New Year Blues

A sure sign of the calendar's fresh start is the 15th annual Anti-Freeze Blues Festival, always held the first weekend of January at the Magic Bag in Ferndale. This year's lineup promises two great shows to help bring in 2009.

Friday's big draw is the Siegel-Schwall Band of Chicago, which has continually stretched the boundaries of blues since its formation in 1966. The band has performed with symphony orchestras in Boston and San Francisco, and co-founder Corky Siegel once melded a string quartet and percussionist with his melodic harmonica on his most satisfying solo work, 1994's Chamber Blues.

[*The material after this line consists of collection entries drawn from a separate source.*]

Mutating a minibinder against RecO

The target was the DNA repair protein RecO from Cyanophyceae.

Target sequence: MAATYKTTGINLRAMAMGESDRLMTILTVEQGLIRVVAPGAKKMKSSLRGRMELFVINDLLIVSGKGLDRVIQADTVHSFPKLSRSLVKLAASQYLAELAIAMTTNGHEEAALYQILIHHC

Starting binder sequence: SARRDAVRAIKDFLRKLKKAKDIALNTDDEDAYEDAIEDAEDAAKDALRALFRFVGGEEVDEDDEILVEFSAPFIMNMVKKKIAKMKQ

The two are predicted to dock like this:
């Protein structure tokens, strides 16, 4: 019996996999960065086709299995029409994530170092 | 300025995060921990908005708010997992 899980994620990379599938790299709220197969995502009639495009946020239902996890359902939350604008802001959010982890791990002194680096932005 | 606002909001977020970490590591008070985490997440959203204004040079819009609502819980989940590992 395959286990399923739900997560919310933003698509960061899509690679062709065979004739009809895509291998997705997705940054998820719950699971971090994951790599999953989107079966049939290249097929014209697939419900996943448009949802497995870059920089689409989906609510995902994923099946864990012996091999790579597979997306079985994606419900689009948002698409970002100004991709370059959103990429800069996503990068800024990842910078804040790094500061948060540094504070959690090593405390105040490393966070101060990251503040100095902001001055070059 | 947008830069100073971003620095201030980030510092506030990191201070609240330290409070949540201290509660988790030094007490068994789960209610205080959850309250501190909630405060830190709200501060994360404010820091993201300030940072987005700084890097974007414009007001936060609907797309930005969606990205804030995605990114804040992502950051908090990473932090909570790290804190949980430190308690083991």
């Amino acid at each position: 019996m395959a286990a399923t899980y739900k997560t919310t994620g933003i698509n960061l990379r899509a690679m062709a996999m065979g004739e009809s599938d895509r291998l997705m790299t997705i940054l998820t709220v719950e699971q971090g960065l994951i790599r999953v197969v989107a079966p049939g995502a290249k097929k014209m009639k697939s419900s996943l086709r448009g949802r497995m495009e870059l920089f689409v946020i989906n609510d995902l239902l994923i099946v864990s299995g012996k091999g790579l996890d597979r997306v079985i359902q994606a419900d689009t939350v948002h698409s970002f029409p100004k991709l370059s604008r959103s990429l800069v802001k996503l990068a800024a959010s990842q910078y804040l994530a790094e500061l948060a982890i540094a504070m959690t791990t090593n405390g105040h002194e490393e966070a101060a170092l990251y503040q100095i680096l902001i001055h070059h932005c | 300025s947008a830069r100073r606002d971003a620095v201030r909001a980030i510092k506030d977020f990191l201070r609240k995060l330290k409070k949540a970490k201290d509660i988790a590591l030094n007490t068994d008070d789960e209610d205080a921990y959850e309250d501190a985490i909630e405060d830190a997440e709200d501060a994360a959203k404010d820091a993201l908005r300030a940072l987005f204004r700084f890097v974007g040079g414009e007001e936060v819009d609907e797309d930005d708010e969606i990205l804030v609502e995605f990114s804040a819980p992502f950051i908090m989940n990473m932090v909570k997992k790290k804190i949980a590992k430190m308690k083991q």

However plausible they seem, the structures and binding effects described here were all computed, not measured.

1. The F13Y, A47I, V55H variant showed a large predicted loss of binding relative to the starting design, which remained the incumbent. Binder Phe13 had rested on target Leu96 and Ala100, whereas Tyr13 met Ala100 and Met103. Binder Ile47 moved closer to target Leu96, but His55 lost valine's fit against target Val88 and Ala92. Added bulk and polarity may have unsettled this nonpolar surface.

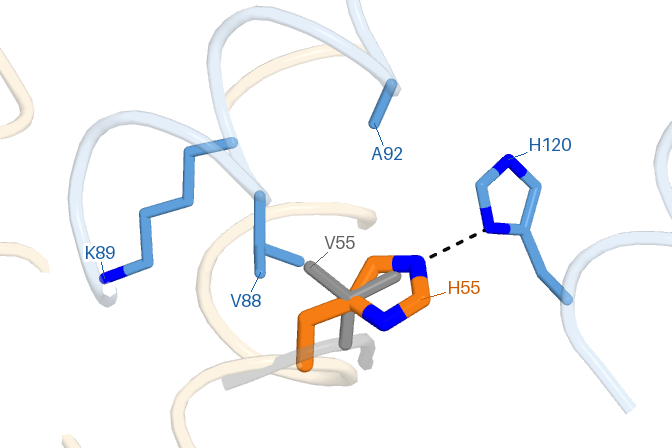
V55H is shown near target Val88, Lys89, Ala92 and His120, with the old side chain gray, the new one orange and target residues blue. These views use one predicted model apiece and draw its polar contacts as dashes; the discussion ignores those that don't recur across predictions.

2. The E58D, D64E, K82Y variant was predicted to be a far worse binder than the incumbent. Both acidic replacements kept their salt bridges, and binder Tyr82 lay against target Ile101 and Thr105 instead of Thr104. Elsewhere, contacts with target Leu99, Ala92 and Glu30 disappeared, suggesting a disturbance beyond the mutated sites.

Also on the bill are veteran blues-rockers Jeff Grand, Jim McCarty and Bobby East; Cee Cee Collins, who can growl one minute and caress a song as sweetly as you please the next, backed by R.J.s Rhythm Rockers; the T-Bone Walker-influenced Michael May and the Messarounds; and winners of the Detroit Blues Society's Detroit Blues Challenge, Count Bracey and the Pleasuretones.

Brian Miller, who blows harp for the Pleasuretones, describes the band as specializing in Chicago blues with a healthy dose of West Coast jump mixed in. "We like to keep it as old-school as possible," Miller says, describing how the band's soon-to-be released CD was recorded live in the studio with almost no overdubbing and using only vintage equipment — some dating back to the late 1940s. As winners of the Blues Challenge, the band will travel to Memphis in February to represent Detroit in the International Blues Challenge.

Saturday's show will be capped off by John Hammond, who first recorded in 1962 and whose new disc, Push Comes to Shove, was produced by Garrett Dutton, better known as G. Love. The new CD is something of a reinvention for Hammond. He wrote five of the 12 tracks (he'd done almost no writing for his 30-plus previous recordings), and a collaboration with G. Love ("Tore Down") blends a Freddie King sample with hip-hop influences — but not in a way that should piss off a blues purist.

Also performing Saturday is the solo winner of the Detroit Blues Challenge, John Latini, the rough-and-tumble Rump Shakers (Chef Chris says the band is "trying to create a ruckus,"), Johnnie Bassett and Thornetta Davis.

Make a resolution that's easy to keep and a helluva lot of fun — spend the New Year's first weekend in Ferndale. It'll be good for the soul.

The 15th annual Anti-Freeze Blues Festival, a fundraiser for the Detroit Blues Society, is Friday and Saturday, Jan. 2-3, at the Magic Bag, 22920 Woodward Ave., Ferndale. Tickets are $25 each night. Doors open at 7 p.m. Call 248-544-1991 for information.